Work order
Copy each line containing the word "domain" from the records that follow, please.

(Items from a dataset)
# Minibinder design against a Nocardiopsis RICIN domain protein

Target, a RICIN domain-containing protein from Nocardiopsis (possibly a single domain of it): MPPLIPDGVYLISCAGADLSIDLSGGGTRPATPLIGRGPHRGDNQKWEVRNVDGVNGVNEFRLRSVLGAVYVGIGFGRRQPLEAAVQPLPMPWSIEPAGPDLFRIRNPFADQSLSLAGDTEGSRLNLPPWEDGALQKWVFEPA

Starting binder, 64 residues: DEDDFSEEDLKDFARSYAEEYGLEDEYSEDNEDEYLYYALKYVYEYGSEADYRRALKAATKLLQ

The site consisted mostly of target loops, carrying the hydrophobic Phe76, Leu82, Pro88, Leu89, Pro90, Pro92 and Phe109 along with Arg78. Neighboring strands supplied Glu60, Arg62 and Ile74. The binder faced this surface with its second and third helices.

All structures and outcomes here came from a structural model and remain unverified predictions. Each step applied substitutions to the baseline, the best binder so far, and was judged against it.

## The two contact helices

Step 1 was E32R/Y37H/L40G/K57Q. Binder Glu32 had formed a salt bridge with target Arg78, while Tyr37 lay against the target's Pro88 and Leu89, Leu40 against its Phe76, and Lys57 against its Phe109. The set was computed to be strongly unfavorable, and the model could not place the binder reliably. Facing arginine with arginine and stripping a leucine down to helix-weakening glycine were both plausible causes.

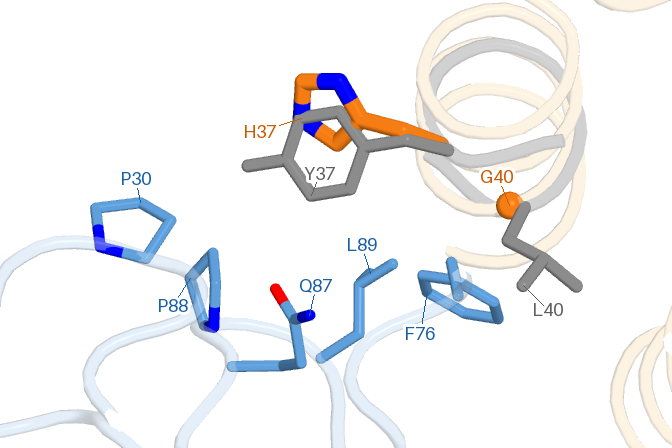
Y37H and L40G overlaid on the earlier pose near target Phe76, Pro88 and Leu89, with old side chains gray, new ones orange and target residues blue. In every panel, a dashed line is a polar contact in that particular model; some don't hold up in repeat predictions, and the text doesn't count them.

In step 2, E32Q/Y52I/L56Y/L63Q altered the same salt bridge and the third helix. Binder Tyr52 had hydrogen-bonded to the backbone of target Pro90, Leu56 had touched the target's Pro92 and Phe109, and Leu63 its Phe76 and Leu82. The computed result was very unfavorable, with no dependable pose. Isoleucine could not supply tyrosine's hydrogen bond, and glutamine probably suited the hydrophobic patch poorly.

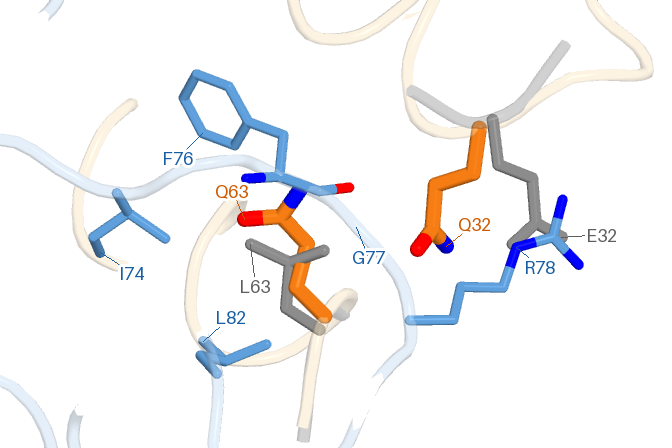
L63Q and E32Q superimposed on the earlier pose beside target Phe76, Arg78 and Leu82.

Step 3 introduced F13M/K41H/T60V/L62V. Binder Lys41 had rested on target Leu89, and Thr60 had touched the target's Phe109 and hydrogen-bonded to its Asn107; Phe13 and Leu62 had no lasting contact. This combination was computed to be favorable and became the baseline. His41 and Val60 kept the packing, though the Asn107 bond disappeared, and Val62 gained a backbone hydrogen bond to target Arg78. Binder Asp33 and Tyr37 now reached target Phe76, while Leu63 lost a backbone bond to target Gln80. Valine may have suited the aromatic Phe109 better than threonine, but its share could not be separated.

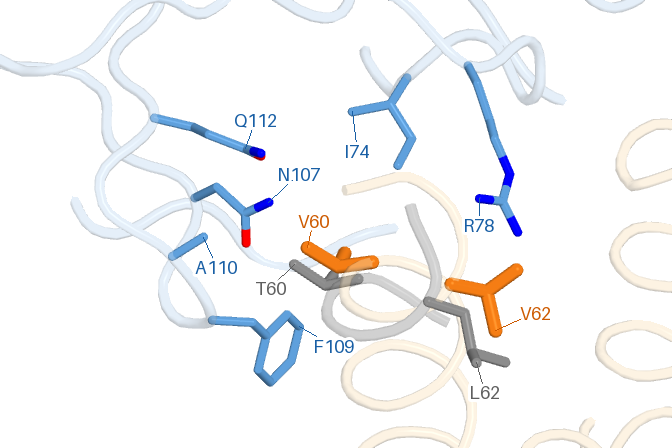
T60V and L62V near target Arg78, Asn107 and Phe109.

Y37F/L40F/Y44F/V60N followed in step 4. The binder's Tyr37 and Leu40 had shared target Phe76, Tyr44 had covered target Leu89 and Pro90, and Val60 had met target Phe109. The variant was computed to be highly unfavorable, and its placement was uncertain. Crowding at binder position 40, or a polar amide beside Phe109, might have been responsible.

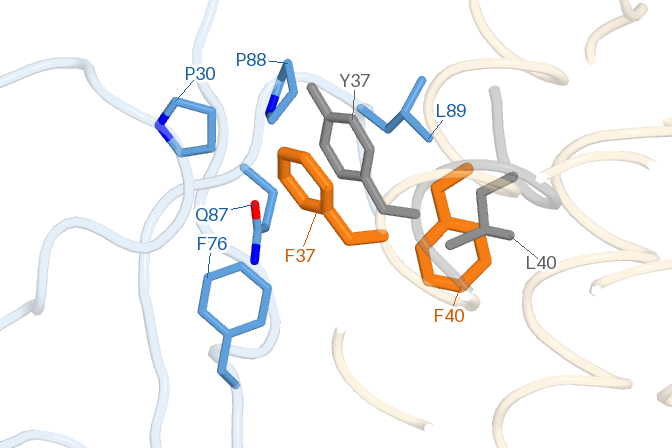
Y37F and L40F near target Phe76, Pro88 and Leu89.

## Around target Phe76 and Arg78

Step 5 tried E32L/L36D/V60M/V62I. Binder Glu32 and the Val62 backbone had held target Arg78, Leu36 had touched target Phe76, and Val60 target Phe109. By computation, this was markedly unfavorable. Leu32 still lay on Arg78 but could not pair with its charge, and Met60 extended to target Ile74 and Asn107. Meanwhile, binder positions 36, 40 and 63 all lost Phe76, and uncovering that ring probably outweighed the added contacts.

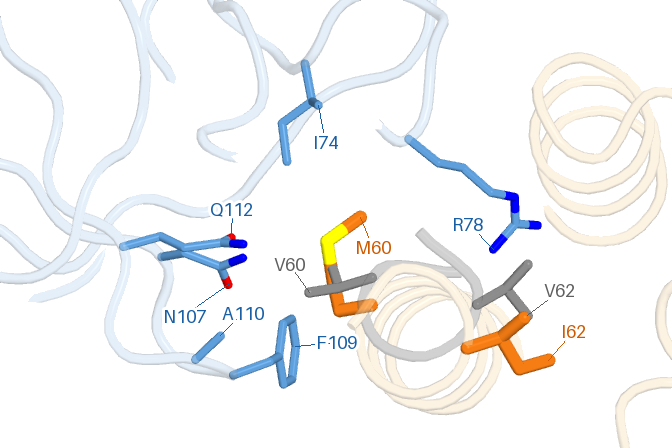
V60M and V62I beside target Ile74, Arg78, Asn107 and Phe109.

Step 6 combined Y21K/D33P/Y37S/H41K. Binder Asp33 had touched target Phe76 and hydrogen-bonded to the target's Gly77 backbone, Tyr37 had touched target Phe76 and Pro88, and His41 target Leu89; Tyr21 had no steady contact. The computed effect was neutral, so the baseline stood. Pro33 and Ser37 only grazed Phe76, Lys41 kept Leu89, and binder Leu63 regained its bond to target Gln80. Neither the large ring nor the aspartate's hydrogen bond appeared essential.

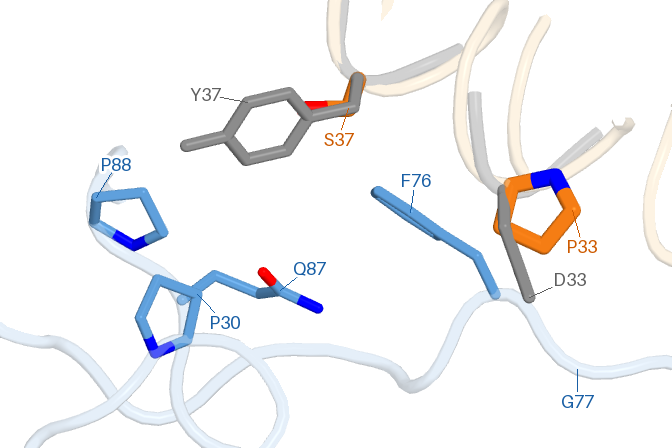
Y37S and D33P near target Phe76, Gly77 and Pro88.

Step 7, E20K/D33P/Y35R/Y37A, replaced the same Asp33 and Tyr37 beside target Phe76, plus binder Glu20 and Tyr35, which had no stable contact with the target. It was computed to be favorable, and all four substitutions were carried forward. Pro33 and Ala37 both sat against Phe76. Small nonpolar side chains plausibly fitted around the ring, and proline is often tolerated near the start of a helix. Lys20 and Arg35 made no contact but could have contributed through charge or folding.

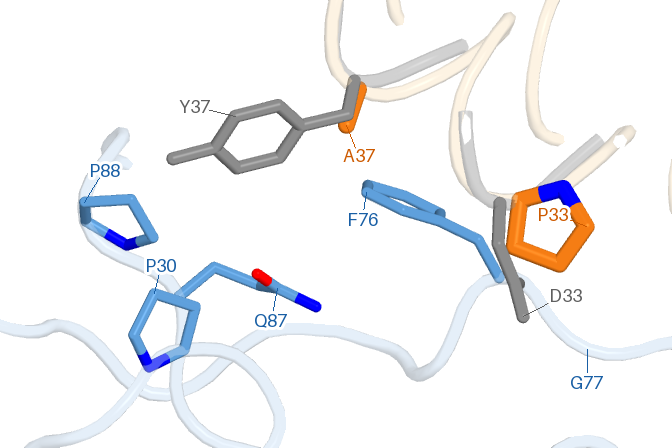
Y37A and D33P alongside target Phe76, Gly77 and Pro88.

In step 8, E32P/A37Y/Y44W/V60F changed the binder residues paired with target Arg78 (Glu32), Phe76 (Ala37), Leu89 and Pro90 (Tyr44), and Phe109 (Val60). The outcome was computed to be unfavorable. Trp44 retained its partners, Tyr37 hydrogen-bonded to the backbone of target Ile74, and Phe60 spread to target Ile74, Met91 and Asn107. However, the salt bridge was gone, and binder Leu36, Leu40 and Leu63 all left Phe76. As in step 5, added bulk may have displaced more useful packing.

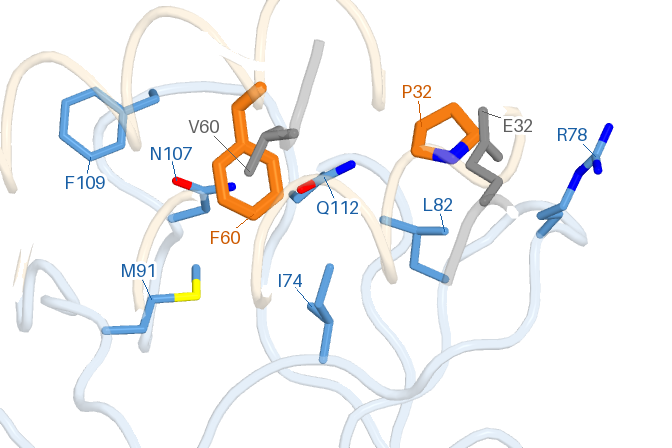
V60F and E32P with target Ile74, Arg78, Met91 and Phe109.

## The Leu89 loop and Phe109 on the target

Written response
# Minibinder design against a Nocardiopsis RICIN domain protein
Target, a RICIN domain-containing protein from Nocardiopsis (possibly a single domain of it): MPPLIPDGVYLISCAGADLSIDLSGGGTRPATPLIGRGPHRGDNQKWEVRNVDGVNGVNEFRLRSVLGAVYVGIGFGRRQPLEAAVQPLPMPWSIEPAGPDLFRIRNPFADQSLSLAGDTEGSRLNLPPWEDGALQKWVFEPA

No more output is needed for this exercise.